*Record excerpts*:
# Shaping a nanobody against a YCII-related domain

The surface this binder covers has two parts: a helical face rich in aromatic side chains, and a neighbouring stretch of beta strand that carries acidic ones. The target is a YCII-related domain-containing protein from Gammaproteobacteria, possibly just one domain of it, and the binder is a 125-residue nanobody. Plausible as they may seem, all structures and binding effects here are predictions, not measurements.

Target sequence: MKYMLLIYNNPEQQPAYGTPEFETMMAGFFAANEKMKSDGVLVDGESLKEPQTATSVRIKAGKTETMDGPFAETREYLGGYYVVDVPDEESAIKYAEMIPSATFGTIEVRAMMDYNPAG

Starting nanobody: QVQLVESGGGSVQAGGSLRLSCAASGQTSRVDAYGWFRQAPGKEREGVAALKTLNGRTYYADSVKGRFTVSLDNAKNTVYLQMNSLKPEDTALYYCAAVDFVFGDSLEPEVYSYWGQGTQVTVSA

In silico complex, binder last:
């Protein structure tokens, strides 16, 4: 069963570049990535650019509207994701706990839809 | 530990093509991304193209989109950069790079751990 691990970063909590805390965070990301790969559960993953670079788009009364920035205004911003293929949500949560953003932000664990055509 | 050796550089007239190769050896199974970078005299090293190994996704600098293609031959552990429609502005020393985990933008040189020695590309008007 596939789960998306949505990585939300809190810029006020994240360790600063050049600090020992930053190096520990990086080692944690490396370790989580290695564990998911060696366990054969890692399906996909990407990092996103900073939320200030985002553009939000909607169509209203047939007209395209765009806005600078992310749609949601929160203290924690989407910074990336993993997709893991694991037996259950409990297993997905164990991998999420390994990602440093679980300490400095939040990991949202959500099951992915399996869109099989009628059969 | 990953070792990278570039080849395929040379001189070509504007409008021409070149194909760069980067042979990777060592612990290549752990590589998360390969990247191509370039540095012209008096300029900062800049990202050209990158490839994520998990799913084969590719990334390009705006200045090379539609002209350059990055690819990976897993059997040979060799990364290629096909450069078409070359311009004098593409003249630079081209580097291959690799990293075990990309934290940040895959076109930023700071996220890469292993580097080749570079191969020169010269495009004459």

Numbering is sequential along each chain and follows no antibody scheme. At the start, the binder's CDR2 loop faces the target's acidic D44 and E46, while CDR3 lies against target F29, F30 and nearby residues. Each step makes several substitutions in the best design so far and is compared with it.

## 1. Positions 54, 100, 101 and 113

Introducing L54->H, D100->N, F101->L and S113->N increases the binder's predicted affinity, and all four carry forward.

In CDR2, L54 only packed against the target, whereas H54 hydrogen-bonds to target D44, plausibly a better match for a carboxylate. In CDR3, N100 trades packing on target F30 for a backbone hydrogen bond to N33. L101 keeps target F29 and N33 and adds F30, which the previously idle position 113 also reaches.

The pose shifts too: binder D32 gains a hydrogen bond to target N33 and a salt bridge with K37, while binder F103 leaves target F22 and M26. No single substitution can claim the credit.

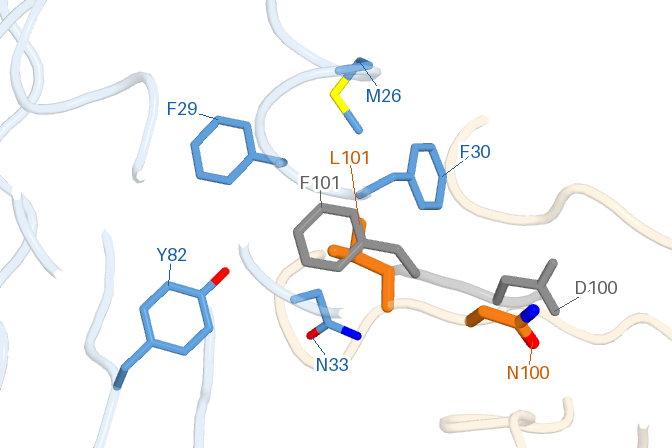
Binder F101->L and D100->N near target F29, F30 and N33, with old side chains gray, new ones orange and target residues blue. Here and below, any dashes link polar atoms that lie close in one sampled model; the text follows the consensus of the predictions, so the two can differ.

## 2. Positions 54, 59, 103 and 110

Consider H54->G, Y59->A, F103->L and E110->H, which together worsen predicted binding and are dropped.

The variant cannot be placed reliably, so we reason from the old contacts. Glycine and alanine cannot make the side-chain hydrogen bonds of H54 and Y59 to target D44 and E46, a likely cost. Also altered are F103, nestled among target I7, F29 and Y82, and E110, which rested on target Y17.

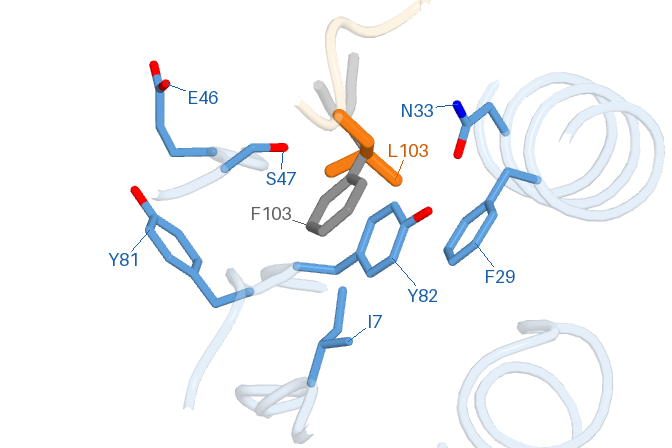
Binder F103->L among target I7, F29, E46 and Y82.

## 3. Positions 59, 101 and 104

==

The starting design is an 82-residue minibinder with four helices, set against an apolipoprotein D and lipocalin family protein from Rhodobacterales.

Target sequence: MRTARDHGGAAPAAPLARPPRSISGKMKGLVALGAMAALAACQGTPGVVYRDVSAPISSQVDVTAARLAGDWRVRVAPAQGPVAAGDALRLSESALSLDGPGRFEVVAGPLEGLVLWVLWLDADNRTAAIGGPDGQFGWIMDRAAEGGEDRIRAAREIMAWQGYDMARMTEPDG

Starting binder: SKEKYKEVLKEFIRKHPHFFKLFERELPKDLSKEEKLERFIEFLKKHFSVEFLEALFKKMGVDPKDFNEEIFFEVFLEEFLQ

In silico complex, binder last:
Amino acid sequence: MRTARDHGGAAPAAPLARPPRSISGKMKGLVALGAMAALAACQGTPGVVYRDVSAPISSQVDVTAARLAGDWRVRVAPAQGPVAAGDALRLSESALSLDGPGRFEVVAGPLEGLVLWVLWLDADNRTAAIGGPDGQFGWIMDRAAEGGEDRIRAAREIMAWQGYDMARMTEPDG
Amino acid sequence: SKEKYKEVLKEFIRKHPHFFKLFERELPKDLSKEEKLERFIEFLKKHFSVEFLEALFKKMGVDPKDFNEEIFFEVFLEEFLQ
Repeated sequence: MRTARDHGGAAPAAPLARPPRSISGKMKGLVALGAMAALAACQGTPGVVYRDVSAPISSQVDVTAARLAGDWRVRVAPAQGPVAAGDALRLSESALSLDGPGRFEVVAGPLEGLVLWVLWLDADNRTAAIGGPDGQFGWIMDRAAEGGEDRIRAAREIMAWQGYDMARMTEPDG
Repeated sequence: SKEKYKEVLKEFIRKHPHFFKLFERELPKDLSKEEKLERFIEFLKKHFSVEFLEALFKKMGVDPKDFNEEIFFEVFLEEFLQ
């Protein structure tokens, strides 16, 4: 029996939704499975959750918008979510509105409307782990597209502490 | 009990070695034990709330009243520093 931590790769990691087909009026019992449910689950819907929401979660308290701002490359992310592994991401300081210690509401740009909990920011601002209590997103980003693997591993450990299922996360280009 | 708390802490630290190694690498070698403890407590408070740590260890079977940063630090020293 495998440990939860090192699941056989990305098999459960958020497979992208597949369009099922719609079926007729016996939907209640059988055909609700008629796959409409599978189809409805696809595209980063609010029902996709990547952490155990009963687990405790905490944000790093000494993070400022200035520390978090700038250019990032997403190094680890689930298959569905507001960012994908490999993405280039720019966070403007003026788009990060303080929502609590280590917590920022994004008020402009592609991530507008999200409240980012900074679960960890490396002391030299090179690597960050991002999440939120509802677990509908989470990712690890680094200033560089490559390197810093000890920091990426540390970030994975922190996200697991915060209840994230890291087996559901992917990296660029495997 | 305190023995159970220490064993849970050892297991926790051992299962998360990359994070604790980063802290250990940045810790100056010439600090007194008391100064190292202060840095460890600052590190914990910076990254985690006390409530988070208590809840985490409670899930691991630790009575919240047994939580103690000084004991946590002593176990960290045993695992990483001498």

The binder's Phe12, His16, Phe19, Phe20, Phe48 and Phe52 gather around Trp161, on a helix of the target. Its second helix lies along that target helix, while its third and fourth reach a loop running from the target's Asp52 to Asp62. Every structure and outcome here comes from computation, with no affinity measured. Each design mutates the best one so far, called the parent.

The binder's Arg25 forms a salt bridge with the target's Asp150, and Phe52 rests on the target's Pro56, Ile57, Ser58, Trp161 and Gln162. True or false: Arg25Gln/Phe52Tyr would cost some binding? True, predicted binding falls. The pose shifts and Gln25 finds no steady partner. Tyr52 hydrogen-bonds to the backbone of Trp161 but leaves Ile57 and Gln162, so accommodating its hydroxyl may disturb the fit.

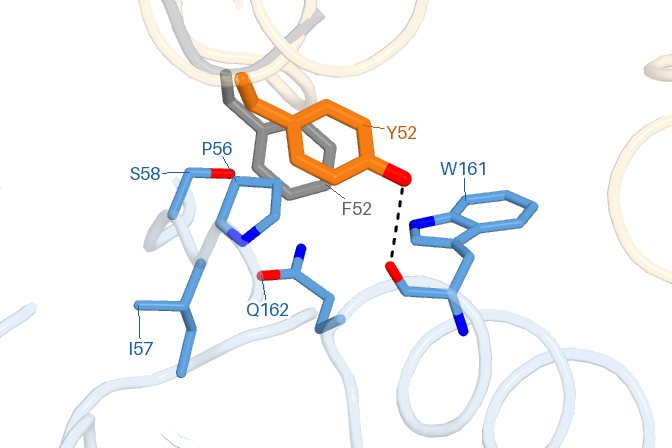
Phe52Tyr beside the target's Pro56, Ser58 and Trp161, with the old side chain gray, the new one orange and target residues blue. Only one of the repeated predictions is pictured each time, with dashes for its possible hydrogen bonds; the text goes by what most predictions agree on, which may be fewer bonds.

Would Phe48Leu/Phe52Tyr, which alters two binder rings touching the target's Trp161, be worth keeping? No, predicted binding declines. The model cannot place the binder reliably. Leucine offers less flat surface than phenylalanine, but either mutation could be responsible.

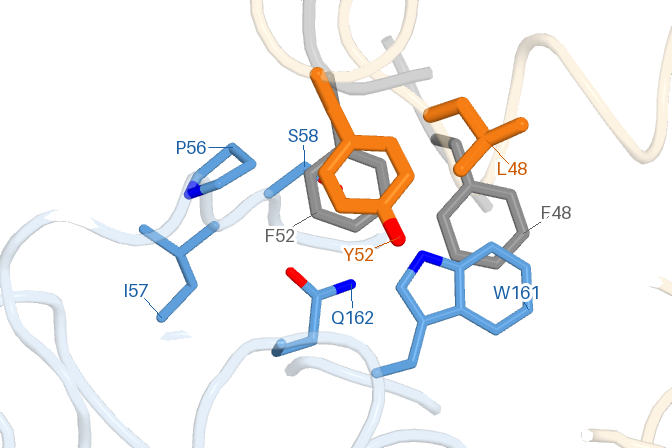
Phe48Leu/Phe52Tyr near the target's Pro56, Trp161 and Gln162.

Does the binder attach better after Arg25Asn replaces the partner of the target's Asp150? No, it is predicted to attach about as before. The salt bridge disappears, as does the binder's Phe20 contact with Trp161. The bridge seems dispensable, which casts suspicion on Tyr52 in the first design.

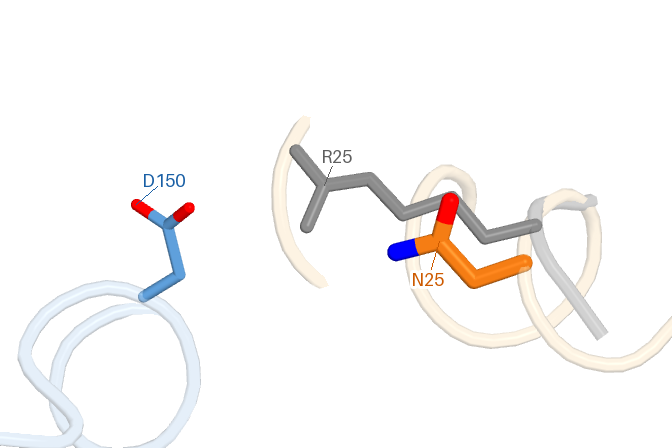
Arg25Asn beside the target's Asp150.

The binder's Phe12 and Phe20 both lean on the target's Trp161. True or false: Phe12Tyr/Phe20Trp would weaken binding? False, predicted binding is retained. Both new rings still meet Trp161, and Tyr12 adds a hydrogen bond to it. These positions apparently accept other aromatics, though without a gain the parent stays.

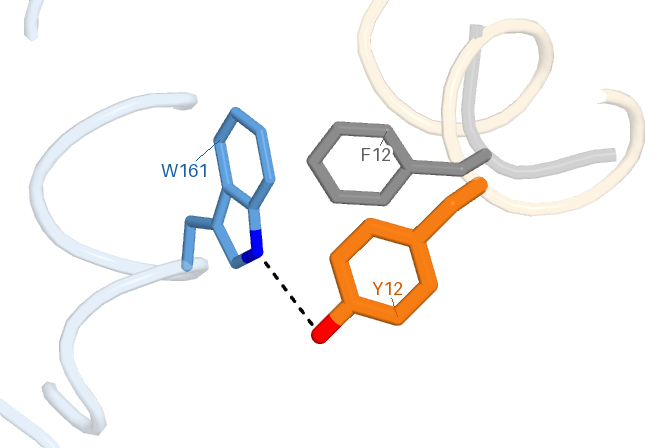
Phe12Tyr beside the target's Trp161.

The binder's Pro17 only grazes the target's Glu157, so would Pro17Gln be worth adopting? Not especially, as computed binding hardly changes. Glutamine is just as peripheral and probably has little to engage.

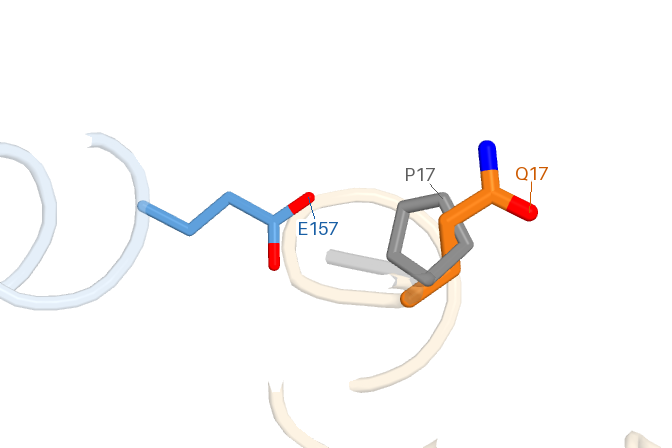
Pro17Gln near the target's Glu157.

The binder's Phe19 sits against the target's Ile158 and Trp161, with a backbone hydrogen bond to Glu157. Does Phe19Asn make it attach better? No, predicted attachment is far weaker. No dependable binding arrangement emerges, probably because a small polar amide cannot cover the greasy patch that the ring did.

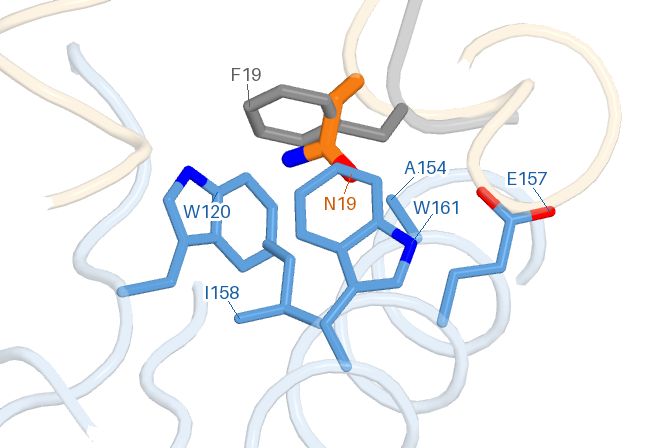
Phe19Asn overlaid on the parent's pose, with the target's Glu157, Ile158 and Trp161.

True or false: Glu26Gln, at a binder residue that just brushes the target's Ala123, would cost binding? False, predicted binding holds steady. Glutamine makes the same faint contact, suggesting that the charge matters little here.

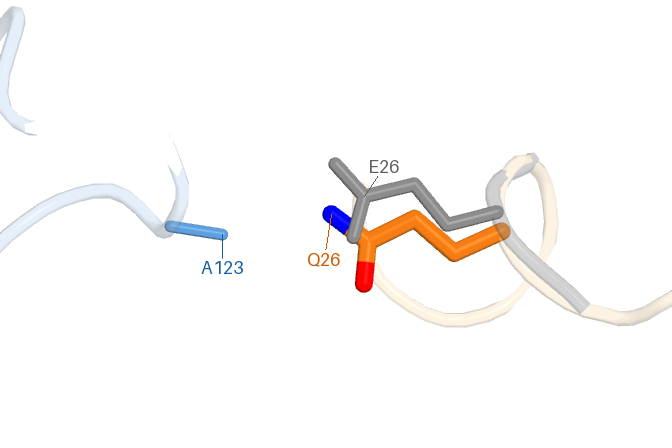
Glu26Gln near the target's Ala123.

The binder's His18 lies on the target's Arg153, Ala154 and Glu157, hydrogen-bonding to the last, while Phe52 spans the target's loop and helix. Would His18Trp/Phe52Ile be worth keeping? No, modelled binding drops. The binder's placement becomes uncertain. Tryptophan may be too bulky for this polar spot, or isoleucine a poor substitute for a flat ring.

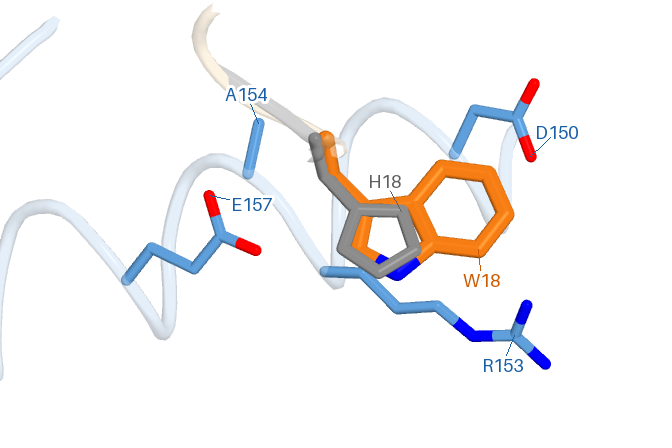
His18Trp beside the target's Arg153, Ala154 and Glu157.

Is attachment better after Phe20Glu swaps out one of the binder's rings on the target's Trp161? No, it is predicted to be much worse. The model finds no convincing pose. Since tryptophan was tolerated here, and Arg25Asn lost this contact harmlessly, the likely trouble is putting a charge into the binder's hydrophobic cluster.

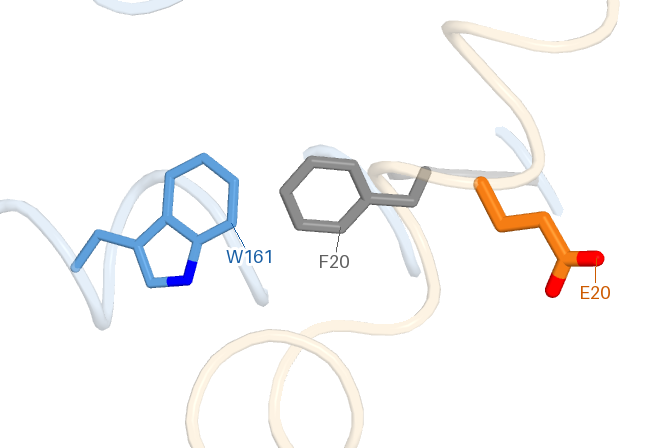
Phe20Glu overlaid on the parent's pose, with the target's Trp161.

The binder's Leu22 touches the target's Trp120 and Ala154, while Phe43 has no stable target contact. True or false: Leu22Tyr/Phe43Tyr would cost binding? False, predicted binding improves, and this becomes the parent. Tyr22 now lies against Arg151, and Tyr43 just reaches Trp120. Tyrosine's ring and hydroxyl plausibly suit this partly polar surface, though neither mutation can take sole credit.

...

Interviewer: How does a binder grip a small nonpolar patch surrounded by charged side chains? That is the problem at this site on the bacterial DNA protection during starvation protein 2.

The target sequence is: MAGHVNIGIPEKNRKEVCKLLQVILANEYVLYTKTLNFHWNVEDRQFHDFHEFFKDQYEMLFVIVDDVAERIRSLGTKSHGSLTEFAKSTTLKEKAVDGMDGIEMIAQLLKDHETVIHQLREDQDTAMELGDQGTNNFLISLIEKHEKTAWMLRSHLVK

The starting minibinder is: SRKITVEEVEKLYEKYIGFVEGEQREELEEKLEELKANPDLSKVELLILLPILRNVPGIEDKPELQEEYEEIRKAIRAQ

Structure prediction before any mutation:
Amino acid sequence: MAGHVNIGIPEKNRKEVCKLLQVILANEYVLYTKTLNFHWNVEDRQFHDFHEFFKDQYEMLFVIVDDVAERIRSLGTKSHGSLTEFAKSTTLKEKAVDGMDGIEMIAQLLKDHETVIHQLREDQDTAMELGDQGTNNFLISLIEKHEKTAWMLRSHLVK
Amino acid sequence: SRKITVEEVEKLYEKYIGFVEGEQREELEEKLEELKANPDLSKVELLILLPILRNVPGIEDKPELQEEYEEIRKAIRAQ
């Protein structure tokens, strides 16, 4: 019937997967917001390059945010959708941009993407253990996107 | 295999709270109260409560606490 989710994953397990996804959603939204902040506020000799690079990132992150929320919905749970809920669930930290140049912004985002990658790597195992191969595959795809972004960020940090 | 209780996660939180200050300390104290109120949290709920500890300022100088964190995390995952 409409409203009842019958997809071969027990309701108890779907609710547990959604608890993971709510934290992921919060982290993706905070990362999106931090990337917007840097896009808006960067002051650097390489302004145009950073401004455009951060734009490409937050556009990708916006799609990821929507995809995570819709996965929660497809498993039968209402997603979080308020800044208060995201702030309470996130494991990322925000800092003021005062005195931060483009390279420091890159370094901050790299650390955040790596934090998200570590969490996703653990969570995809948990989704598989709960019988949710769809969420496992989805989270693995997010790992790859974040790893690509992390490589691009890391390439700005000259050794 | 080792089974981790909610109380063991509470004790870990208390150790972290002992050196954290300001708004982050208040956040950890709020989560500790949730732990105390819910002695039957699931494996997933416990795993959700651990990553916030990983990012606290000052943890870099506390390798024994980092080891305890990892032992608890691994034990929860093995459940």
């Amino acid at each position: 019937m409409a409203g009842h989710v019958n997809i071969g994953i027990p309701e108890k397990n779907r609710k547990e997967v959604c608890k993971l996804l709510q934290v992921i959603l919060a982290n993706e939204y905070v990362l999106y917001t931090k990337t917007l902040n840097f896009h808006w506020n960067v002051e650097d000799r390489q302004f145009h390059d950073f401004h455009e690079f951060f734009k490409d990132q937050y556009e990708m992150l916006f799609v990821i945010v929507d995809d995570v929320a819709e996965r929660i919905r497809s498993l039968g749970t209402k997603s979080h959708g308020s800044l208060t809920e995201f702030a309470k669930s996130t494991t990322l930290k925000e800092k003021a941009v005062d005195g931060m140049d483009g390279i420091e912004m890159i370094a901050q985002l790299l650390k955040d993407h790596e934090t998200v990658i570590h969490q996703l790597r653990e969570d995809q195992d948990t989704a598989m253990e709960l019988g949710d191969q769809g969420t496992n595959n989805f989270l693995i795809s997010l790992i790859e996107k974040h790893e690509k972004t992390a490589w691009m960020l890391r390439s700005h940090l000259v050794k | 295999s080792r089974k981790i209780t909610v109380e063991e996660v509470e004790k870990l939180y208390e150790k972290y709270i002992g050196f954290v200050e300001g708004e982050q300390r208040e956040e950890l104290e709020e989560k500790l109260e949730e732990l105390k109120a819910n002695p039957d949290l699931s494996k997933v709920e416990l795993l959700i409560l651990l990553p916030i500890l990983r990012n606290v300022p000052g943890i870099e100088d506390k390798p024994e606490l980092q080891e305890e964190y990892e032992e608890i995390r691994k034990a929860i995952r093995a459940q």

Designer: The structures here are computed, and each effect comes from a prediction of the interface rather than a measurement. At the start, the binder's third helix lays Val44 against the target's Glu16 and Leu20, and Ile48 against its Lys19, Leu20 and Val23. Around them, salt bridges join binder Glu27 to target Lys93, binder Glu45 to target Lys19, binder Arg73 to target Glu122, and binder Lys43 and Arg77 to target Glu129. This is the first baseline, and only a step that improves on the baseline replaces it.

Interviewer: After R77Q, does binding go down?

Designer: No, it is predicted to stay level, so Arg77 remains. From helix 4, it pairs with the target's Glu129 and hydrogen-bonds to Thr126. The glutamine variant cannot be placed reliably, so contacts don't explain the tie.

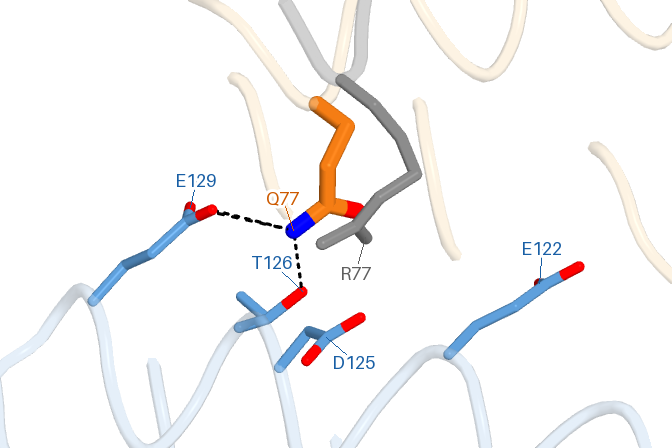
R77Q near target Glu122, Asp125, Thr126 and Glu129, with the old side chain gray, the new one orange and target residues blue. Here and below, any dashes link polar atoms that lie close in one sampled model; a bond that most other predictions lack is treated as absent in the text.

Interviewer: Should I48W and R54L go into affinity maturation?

*Task brief*: Please return every line from the material above where the string "link" occurs.

*Finished task*:
Binder F101->L and D100->N near target F29, F30 and N33, with old side chains gray, new ones orange and target residues blue. Here and below, any dashes link polar atoms that lie close in one sampled model; the text follows the consensus of the predictions, so the two can differ.
R77Q near target Glu122, Asp125, Thr126 and Glu129, with the old side chain gray, the new one orange and target residues blue. Here and below, any dashes link polar atoms that lie close in one sampled model; a bond that most other predictions lack is treated as absent in the text.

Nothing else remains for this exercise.